For many people sexual intercourse is an intimate activity shared between two loved ones, for others it is a sexual release between two people. Some people feel that it is an expression of love and others are fulfilling an instinctual desire. Whatever your reasons for having sex, keeping things interesting as a relationship progresses over time is essential to prolonged and continued sexual activity.
What makes sex such an interesting thing is that we tend to take on the actions and roles of our partners during sex. For example some people prefer to have slow, soft intimate kissing and others prefer to have harder, rougher sex. When two people begin their relationships with one another, we tend to be focused on what the other person likes, or is used to. We adopt their physical desires without thinking much about our own because we want to make them happy.
But over time ignoring your sexual desires, or only fulfilling your partners needs and not your own leads to resentment. In time that builds into a lack of sexual desire and a decrease in intimacy within the relationship. For many people they accept this fact as part of life and sacrifice their sexual desires all together, but for others it signifies the end of a relationship and time to move on.
In order for everyone to be happy, there must be open communications between two sexual partners. Openly discuss what it is that the other person likes or dislikes and a willingness to explore. In most cases the sensation of pleasing your sexual partner brings on so much excitement for yourself that the sex is not only enjoyable it is downright fantastic. Consistently pushing that sexual envelope brings new and exciting things into the bedroom, and the exploration shared between the two of you renews your love for one another.

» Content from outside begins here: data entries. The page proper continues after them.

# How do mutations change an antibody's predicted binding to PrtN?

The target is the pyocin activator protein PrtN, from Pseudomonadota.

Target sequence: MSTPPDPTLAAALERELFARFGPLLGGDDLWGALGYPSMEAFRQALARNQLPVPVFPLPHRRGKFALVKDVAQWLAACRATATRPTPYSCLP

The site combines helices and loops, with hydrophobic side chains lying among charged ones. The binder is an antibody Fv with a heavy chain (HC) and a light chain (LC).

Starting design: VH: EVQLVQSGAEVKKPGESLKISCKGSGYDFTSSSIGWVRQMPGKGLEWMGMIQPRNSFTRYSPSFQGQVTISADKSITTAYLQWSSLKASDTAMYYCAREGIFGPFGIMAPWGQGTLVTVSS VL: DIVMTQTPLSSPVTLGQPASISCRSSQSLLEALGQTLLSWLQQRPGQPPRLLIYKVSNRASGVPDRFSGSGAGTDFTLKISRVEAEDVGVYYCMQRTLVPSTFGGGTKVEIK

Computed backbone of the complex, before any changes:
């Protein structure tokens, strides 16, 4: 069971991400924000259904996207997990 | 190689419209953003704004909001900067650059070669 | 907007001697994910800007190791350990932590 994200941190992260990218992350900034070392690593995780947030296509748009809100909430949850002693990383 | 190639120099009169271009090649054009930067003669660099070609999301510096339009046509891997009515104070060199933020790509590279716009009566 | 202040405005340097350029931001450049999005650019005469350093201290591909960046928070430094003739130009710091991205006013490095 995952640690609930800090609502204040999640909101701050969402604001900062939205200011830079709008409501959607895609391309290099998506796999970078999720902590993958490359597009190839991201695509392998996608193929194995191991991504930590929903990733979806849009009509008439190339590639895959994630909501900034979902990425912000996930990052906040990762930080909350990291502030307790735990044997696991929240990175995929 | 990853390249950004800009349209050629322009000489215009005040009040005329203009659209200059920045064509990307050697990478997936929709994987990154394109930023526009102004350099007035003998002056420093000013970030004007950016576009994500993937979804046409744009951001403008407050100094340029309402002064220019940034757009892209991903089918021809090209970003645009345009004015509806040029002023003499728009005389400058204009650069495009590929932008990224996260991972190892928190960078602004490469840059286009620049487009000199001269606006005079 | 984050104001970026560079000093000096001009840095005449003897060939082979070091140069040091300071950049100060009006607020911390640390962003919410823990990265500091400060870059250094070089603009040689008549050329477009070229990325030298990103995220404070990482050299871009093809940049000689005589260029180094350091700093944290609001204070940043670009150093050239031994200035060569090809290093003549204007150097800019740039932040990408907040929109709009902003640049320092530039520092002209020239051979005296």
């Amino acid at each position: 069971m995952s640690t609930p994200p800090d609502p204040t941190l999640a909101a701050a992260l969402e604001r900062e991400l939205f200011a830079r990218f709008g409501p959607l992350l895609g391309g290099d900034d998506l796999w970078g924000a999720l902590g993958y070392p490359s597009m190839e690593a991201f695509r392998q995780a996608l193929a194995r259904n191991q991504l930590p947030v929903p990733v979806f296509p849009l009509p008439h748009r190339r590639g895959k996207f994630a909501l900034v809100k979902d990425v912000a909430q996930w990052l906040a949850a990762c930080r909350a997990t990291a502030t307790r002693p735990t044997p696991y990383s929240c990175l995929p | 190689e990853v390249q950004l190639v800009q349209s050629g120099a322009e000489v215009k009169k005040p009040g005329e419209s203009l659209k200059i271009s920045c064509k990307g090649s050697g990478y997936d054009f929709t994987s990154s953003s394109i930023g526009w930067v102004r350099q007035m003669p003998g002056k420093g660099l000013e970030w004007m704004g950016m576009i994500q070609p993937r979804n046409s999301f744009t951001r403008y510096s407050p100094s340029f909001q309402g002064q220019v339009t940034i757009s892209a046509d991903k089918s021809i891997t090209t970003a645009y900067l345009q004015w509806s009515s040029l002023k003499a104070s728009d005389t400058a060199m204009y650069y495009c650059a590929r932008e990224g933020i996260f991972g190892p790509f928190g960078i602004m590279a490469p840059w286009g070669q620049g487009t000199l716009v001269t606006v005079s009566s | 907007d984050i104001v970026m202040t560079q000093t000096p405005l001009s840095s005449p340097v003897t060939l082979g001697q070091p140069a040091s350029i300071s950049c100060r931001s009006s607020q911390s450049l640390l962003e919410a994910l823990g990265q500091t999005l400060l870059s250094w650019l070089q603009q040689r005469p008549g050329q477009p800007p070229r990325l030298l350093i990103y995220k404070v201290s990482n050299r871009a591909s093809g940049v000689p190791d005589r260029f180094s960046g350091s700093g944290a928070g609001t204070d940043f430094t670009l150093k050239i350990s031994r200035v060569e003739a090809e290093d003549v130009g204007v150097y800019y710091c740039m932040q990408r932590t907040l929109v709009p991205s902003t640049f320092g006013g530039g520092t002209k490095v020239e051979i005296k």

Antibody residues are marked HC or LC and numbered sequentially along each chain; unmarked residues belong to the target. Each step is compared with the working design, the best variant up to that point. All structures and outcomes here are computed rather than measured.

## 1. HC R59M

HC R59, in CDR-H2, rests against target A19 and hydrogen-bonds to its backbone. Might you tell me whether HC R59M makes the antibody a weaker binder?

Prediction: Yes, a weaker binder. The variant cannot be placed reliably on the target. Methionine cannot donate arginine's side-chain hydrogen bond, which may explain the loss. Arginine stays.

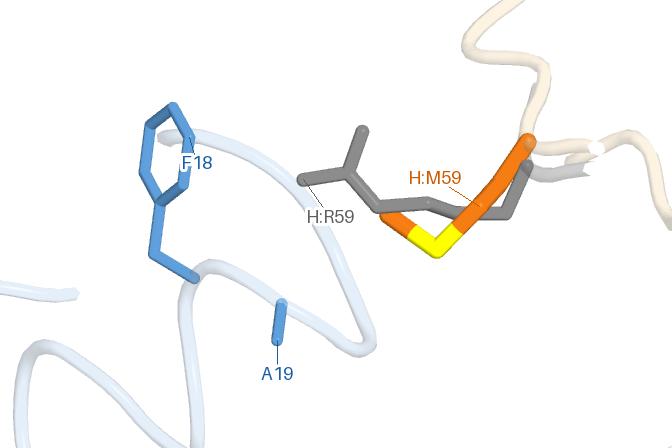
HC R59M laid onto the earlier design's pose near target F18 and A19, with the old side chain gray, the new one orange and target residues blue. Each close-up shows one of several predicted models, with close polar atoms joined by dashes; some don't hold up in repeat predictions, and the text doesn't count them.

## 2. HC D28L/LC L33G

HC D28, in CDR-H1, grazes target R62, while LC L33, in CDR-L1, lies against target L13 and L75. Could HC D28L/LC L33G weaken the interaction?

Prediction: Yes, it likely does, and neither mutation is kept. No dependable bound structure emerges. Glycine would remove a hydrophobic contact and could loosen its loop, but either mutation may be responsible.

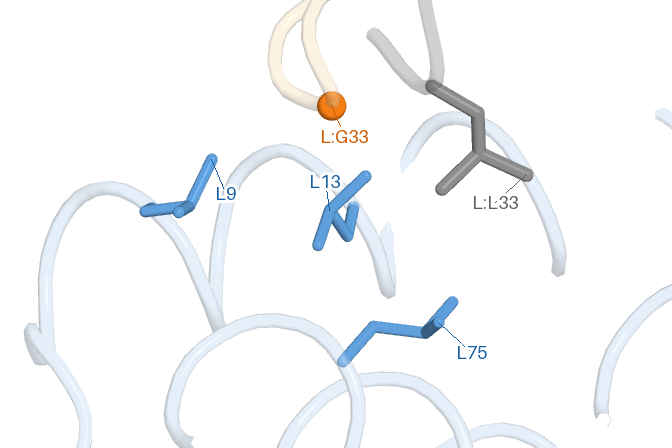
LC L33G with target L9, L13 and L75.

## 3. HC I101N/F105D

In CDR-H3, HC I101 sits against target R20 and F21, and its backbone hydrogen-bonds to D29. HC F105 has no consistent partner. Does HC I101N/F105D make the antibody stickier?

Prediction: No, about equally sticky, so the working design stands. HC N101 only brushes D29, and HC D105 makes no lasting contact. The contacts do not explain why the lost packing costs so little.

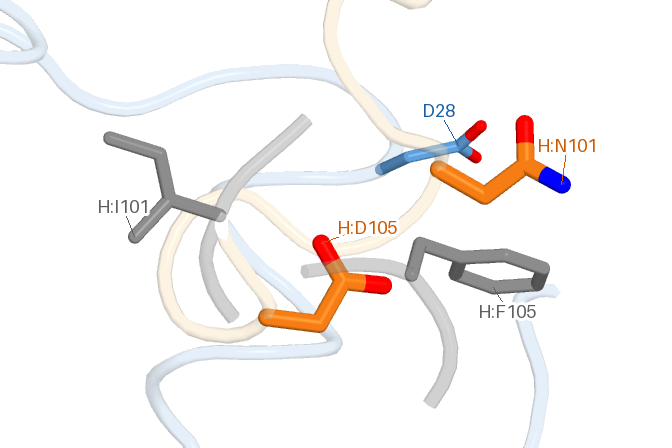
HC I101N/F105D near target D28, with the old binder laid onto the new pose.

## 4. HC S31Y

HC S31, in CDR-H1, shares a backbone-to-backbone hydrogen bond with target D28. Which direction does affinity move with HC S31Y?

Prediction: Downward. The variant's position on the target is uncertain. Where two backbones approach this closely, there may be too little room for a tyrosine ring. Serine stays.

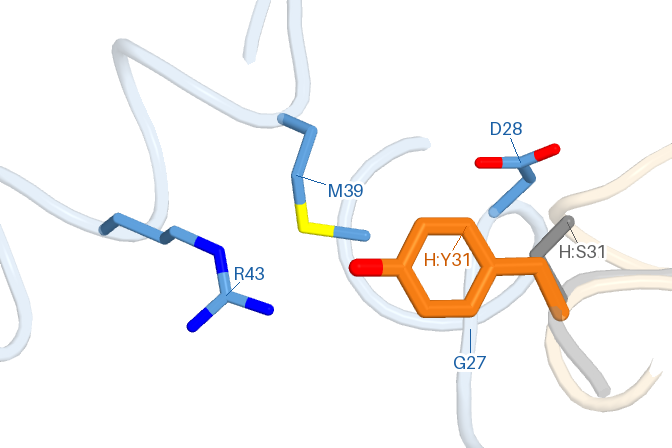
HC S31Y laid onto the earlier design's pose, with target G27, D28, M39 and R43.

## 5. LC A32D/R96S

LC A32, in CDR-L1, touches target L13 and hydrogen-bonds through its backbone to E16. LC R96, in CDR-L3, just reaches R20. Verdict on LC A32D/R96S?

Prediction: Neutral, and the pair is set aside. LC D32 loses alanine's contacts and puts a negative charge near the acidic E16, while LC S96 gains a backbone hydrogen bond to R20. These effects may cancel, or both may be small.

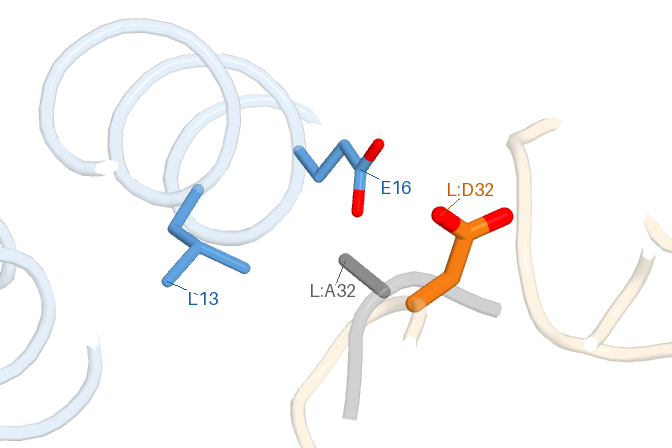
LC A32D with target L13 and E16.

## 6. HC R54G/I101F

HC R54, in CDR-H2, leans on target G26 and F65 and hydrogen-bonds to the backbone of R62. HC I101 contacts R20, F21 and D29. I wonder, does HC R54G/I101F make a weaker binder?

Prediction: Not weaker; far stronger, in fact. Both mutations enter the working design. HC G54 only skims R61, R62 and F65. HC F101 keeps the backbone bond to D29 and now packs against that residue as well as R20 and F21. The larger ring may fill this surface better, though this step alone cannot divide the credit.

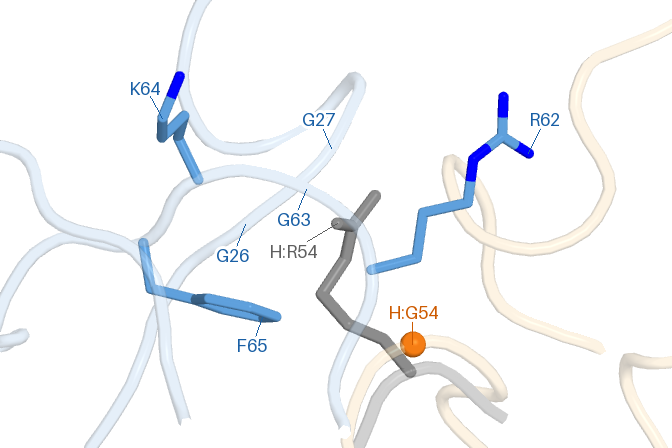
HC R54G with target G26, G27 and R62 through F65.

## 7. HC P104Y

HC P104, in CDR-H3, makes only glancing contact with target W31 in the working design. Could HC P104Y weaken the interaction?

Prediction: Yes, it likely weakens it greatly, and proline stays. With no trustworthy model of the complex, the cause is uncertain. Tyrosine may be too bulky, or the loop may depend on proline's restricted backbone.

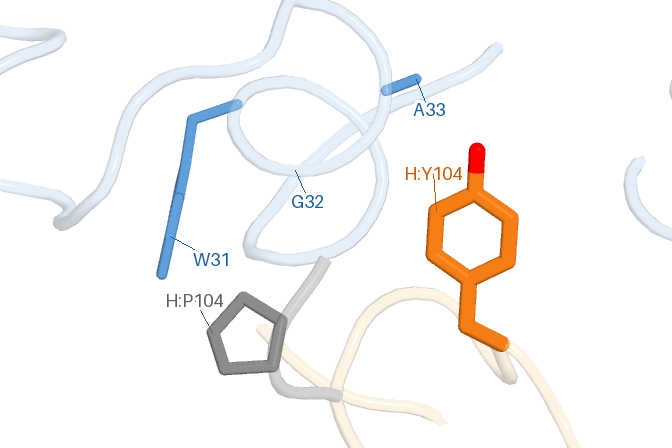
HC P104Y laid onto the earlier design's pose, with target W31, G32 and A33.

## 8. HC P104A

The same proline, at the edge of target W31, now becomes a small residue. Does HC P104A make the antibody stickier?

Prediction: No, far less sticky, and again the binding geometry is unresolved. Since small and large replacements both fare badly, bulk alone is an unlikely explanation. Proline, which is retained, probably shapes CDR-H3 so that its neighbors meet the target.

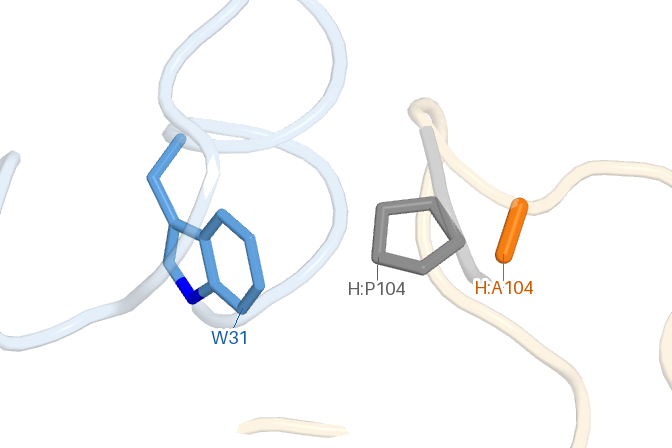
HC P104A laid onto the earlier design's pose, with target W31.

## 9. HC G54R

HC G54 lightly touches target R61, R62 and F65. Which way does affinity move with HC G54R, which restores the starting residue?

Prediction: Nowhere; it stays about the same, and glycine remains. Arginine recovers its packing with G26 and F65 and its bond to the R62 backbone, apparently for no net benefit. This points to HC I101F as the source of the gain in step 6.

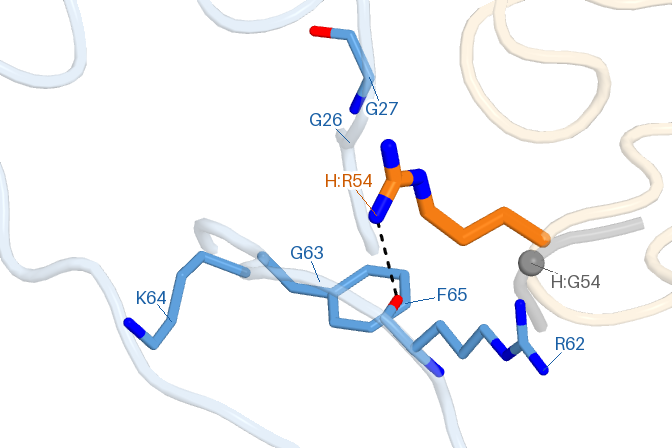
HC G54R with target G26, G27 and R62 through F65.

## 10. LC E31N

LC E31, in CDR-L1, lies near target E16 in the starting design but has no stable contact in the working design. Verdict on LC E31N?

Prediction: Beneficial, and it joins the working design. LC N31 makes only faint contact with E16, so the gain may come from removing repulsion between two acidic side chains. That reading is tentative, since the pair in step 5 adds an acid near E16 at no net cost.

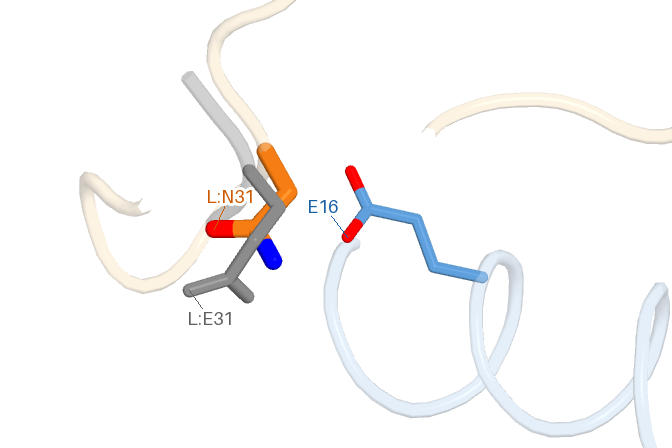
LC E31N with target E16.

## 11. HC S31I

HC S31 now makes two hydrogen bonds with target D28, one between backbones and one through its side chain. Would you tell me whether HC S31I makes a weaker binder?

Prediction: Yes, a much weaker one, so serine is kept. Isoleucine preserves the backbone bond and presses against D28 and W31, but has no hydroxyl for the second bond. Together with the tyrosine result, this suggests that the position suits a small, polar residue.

Pushing the sexual envelope does not have to mean stepping into the realm of kinky sex, but allowing yourself to ‘let go’ sexually leads to exciting new intimate things. Every person’s sex life is different, so pushing the envelope is different for everyone. The point isn’t to do one act or another, but to show your loved one that you are willing to try, willing to explore and that you still want that shared intimacy you used to have. Be open to the ideas that your partner has and be willing to try them, its only sex after all. Being willing to turn on your lover is all that it takes. This is the person you love, who cares what it is that turns them on in the privacy of your own home. Think of it as playing a role, one that will ultimately lead you and your lover to a closer, more intimate relationship in the long run.
If expanding your sexual behavior is uncomfortable for you, or you fear your partner will think differently of you, the studies have shown those feelings are just a bump in the road to sexual happiness. 85% of the time, lovers rate their sexual relationships far higher when the envelope is being pushed, with odds like that, it is certainly worth the try.